---- EXCERPTED DATA
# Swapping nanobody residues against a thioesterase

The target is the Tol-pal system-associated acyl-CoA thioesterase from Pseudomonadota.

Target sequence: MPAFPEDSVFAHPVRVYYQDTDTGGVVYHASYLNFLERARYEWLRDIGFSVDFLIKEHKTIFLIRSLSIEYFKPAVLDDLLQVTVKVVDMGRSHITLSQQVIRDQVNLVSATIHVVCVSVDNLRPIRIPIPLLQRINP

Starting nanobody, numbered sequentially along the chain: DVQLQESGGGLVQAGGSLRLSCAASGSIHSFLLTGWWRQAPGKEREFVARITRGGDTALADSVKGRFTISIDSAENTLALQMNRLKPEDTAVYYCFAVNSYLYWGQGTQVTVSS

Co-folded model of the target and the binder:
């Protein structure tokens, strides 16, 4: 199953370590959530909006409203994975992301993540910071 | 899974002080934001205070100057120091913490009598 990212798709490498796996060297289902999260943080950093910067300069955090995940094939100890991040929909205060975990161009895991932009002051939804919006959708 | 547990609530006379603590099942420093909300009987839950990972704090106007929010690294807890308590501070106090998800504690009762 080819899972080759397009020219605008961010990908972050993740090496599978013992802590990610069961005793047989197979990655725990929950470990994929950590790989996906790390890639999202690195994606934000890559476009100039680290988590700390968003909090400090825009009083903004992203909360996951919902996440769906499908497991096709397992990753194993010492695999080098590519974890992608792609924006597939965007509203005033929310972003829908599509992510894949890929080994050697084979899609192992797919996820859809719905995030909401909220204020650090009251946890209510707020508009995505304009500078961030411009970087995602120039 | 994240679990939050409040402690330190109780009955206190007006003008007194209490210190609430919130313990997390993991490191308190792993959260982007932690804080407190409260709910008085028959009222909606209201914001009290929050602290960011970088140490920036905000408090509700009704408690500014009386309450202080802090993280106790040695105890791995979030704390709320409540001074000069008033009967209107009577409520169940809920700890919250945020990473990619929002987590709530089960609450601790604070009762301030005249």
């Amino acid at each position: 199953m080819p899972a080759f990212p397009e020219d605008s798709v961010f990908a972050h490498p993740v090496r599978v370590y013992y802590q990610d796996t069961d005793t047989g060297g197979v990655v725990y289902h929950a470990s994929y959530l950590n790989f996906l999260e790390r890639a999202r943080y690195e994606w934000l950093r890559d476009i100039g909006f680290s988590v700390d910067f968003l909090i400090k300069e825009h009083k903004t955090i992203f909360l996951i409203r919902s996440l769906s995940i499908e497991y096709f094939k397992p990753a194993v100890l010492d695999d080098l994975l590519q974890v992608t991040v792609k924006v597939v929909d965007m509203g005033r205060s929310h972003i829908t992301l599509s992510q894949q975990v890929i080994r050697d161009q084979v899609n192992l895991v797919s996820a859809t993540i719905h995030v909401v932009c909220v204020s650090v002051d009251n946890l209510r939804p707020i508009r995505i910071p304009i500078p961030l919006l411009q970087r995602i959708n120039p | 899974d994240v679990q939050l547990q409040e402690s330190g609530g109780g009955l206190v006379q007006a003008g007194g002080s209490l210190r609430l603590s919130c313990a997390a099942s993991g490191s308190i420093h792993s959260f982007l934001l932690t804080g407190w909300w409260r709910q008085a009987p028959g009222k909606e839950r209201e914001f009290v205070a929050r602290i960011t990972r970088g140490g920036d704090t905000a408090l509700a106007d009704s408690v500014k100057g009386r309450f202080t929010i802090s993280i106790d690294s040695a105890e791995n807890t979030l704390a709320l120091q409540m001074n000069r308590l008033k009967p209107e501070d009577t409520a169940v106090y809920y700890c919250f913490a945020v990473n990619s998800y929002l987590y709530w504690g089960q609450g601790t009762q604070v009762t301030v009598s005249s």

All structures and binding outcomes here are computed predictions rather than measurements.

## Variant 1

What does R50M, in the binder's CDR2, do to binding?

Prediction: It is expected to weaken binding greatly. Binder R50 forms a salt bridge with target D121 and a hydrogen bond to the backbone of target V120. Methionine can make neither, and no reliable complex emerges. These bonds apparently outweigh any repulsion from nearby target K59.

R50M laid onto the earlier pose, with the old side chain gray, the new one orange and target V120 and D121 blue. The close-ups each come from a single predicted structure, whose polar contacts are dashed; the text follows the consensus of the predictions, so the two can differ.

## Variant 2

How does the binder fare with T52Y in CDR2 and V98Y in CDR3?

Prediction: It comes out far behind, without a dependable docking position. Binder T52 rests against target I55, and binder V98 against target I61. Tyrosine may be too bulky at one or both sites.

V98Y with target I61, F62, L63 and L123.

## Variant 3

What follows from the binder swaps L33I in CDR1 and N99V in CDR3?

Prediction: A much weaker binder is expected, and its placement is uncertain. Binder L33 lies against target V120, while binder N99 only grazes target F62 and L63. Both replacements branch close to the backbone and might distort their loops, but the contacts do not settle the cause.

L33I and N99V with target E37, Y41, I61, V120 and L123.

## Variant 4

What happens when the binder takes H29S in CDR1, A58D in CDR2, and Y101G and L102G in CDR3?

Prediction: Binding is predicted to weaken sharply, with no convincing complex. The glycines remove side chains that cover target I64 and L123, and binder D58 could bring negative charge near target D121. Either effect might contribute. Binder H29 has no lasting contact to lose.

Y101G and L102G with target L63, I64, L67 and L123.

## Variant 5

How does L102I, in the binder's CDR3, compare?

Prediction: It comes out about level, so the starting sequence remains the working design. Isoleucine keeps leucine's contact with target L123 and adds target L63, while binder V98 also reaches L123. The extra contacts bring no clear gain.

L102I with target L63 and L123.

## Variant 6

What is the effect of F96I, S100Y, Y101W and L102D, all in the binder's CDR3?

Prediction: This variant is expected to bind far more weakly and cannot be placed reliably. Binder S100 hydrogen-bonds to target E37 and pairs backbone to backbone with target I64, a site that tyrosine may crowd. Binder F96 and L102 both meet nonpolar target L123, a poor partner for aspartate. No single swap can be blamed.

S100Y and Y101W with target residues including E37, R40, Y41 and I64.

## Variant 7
--------
### TASK REQUIREMENTS
Copying begins at the line that holds "Y101G and L102G with" and ends at the last line of the data above, with both included and each line kept exactly.

### RESPONSE TO THIS EXERCISE
Y101G and L102G with target L63, I64, L67 and L123.

## Variant 5

How does L102I, in the binder's CDR3, compare?

Prediction: It comes out about level, so the starting sequence remains the working design. Isoleucine keeps leucine's contact with target L123 and adds target L63, while binder V98 also reaches L123. The extra contacts bring no clear gain.

L102I with target L63 and L123.

## Variant 6

What is the effect of F96I, S100Y, Y101W and L102D, all in the binder's CDR3?

Prediction: This variant is expected to bind far more weakly and cannot be placed reliably. Binder S100 hydrogen-bonds to target E37 and pairs backbone to backbone with target I64, a site that tyrosine may crowd. Binder F96 and L102 both meet nonpolar target L123, a poor partner for aspartate. No single swap can be blamed.

S100Y and Y101W with target residues including E37, R40, Y41 and I64.

## Variant 7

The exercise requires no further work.